The qualifying income-related benefits for the £25 Cold Weather Payments are Pension Credit, Income Support, income-based Jobseeker’s Allowance, income-related Employment and Support Allowance, and Universal Credit. There are additional qualifying conditions that have to be met to receive the payment.


Written Question
Coronavirus Business Interruption Loan Scheme
Monday 14th March 2022

Asked by: Emma Lewell (Labour - South Shields)

Question to the HM Treasury:

To ask the Chancellor of the Exchequer, what guidance he has provided to banks, financial services and providers regarding early termination fees for Coronavirus Business Interruption Loan Schemes.

Answered by John Glen

For Bounce Back Loan Scheme, early repayment is permitted at any stage, without early repayment fees.

For CBILS and CLBILS, as the loan are written in line with lenders’ commercial processes, there is no rule against lenders charging early repayment fees.


Written Question
Infrastructure: Expenditure
Tuesday 8th February 2022

Asked by: Emma Lewell (Labour - South Shields)

Question to the HM Treasury:

To ask the Chancellor of the Exchequer, how much has been spent on infrastructure per capita by the Government in (a) London, (b) the North East and (c) South Shields in each year from 2010 to 2022.

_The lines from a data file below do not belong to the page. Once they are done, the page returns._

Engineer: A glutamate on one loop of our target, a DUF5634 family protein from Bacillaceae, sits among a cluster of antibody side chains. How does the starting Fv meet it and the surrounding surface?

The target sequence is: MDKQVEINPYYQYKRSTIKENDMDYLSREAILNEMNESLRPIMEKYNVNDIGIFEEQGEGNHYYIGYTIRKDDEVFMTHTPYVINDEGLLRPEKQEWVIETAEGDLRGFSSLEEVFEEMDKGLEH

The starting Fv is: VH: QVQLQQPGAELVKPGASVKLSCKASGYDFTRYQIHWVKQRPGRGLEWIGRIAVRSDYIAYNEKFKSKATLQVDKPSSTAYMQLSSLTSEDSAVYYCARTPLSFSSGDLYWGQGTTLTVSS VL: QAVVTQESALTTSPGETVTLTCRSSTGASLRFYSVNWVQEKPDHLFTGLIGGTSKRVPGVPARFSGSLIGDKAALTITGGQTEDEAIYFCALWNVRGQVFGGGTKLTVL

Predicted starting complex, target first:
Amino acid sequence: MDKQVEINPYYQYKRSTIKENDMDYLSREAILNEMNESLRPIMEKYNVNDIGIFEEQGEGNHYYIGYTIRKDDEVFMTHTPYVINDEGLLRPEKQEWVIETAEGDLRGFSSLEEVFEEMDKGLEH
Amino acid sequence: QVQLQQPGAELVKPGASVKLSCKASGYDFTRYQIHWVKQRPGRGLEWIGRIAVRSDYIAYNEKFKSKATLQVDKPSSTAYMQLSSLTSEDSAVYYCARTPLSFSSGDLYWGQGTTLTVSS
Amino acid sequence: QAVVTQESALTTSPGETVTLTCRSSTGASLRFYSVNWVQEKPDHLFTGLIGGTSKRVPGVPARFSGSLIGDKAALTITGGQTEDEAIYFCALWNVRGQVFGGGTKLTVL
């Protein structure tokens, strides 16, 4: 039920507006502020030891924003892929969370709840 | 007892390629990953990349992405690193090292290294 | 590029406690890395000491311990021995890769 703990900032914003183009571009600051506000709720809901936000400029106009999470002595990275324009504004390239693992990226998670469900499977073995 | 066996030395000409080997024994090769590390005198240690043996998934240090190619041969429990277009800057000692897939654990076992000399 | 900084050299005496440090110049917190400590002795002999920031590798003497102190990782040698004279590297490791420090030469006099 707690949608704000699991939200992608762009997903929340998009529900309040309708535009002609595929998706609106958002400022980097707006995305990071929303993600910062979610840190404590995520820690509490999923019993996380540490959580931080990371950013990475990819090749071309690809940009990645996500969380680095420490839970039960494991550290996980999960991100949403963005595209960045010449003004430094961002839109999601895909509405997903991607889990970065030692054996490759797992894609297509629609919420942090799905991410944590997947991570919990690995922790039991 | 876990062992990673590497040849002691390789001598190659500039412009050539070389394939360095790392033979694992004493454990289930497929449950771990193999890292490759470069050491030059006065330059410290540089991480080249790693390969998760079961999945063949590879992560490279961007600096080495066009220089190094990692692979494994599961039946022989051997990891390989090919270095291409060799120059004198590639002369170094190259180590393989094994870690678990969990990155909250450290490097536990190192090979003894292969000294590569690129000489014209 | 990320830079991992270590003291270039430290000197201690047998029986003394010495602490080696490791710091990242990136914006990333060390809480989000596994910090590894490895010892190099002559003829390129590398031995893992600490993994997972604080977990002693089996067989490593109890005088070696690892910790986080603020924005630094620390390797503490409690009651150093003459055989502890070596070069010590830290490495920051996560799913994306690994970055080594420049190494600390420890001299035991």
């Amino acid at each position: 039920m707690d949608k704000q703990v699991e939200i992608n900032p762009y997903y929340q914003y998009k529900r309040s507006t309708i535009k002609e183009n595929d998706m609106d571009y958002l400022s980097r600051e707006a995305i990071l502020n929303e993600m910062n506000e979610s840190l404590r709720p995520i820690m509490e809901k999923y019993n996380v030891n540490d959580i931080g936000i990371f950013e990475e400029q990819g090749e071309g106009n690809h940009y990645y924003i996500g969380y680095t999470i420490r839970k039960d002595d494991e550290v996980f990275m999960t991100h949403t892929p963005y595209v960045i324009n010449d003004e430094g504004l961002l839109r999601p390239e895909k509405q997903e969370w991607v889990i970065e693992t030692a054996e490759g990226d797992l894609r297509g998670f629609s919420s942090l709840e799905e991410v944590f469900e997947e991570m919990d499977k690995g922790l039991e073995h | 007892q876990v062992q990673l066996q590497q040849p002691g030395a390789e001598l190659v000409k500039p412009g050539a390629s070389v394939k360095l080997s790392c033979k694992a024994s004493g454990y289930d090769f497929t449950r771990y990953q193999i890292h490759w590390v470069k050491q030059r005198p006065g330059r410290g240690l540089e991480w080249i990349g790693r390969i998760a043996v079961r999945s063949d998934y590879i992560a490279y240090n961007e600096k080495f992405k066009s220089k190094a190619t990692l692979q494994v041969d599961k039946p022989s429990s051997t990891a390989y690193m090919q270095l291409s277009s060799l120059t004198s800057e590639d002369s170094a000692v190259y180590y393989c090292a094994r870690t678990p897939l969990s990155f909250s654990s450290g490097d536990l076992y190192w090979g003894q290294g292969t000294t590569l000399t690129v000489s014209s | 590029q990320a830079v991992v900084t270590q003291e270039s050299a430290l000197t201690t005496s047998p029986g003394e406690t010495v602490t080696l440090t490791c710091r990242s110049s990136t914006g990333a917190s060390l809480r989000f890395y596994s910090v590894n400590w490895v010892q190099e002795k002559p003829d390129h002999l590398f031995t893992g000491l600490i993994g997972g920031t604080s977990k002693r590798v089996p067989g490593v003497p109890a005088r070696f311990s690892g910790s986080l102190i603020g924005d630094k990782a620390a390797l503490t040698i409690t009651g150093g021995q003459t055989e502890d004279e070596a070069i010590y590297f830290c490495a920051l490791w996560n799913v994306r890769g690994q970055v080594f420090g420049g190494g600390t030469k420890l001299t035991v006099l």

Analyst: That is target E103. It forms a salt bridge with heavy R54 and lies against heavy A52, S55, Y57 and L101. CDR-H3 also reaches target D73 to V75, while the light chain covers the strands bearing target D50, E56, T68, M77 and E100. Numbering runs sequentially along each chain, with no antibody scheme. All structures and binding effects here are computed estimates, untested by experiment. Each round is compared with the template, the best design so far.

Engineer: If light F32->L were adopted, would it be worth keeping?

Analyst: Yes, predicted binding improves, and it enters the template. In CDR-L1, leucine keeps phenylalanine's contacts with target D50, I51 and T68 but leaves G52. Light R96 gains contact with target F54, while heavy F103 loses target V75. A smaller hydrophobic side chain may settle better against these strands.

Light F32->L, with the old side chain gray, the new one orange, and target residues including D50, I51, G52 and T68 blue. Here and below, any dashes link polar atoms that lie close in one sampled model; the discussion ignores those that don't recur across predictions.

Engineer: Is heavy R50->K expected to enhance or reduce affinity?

Answered by Helen Whately - Shadow Secretary of State for Work and Pensions

The government is committed to delivering a revolution in the UK's infrastructure. Spending Review 2021 delivers the government’s plans, first set out at Spring Budget 2020, to invest over £600 billion in gross public sector investment over this Parliament, reaching the highest sustained levels of public sector net investment as a proportion of GDP since the late 1970s.

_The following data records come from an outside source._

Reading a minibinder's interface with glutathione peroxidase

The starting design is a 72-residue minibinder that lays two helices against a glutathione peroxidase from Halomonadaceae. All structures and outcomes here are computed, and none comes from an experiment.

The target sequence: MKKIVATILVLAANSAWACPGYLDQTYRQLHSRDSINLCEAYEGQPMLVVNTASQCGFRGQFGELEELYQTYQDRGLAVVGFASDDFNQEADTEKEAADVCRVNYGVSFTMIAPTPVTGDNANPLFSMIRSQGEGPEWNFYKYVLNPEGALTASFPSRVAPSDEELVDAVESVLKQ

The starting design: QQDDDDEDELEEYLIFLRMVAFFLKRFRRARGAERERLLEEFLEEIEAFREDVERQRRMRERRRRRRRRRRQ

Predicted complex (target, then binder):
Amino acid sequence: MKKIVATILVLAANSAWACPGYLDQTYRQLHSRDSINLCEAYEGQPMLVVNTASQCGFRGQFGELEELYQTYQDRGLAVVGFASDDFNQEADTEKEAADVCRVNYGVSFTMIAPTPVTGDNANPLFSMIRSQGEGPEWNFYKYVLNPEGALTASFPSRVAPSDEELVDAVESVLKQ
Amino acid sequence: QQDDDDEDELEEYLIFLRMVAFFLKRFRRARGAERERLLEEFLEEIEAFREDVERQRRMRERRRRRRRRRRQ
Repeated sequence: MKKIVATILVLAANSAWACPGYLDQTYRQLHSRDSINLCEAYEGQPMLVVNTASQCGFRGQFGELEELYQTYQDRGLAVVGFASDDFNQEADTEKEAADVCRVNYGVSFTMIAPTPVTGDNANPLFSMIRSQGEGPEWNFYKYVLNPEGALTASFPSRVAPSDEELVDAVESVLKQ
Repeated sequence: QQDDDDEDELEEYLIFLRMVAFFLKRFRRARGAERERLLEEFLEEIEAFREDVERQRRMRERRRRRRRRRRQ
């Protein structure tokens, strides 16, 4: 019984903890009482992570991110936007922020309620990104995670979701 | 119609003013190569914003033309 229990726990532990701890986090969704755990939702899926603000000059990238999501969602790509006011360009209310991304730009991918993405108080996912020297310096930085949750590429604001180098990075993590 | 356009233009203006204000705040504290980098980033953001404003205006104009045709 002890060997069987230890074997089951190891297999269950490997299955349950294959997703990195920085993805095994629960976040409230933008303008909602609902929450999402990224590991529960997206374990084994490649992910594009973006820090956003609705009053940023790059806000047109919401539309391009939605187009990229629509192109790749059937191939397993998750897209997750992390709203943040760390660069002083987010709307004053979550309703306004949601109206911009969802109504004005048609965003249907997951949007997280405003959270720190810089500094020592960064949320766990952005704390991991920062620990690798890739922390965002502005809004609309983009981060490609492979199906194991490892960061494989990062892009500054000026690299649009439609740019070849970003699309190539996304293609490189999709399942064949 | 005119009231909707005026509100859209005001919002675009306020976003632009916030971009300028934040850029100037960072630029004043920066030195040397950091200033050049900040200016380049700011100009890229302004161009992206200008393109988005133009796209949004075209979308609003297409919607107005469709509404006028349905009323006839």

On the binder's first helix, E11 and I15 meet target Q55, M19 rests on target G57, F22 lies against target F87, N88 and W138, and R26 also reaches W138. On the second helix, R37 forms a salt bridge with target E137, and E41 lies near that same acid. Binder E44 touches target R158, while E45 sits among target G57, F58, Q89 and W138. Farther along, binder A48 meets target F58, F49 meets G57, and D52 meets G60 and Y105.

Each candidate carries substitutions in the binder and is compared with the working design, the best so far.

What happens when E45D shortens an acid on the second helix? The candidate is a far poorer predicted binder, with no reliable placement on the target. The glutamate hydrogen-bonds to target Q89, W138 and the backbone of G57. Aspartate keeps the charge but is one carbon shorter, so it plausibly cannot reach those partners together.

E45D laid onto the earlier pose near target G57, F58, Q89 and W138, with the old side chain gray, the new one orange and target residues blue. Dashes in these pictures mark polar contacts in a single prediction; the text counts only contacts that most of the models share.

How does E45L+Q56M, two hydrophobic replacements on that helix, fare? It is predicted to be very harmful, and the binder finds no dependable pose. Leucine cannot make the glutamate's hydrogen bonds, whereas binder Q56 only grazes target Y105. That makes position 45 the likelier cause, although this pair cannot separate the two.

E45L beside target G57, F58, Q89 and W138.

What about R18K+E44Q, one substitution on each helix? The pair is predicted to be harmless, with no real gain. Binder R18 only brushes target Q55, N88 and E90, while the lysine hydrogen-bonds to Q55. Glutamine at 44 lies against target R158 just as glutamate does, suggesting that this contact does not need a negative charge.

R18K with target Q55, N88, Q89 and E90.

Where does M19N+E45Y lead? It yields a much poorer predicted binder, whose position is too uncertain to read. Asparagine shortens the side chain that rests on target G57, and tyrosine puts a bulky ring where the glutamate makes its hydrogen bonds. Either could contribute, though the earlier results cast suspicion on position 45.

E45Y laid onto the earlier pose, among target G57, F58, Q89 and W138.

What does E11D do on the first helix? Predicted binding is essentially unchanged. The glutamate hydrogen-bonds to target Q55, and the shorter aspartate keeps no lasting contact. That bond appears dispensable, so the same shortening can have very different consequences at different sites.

The government has been taking action to level up the North East as set out in the recently published Levelling Up White Paper. This includes the announcements from the Spending Review and Autumn Budget 2021 of £310 million over five years to transform local transport networks in the Tees Valley for schemes such as upgrading Middlesbrough and Darlington stations and improving local rail links, £100 million through the Levelling up Fund for 5 projects in the Norther East and £600,000 through the Community Ownership Fund for two projects in North Shields and Whitley Bay.

A regional breakdown for total current and capital identifiable expenditure per head, from 2016-17 to 2020-21 can be found at https://www.gov.uk/government/statistics/country-and-regional-analysis-2021/country-and-regional-analysis-november-2021.


Written Question
Public Sector and Social Services: Finance
Monday 22nd November 2021

Asked by: Emma Lewell (Labour - South Shields)

Question to the HM Treasury:

To ask the Chancellor of the Exchequer, whether the Government is taking steps to make it easier for (a) charities, (b) local governments, (c) universities and (d) other service providers to remunerate people to give their feedback on public and social services that those people rely on for the purposes of helping to improve those services.

Answered by Simon Clarke

As set out in Managing Public Money, it is good practice to use customer feedback in evaluating the quality of services provided to the public. Spending decisions by central government bodies on remuneration for provision of feedback may be permitted where such spending is regular, proper, feasible and value for money.

At Autumn Budget and Spending Review 2021 the government published an updated set of priority outcomes and metrics. These capture the real-world impacts for the public that departments have committed to achieve, including metrics that track user satisfaction with public services. The full list of priority outcomes and metrics can be found here.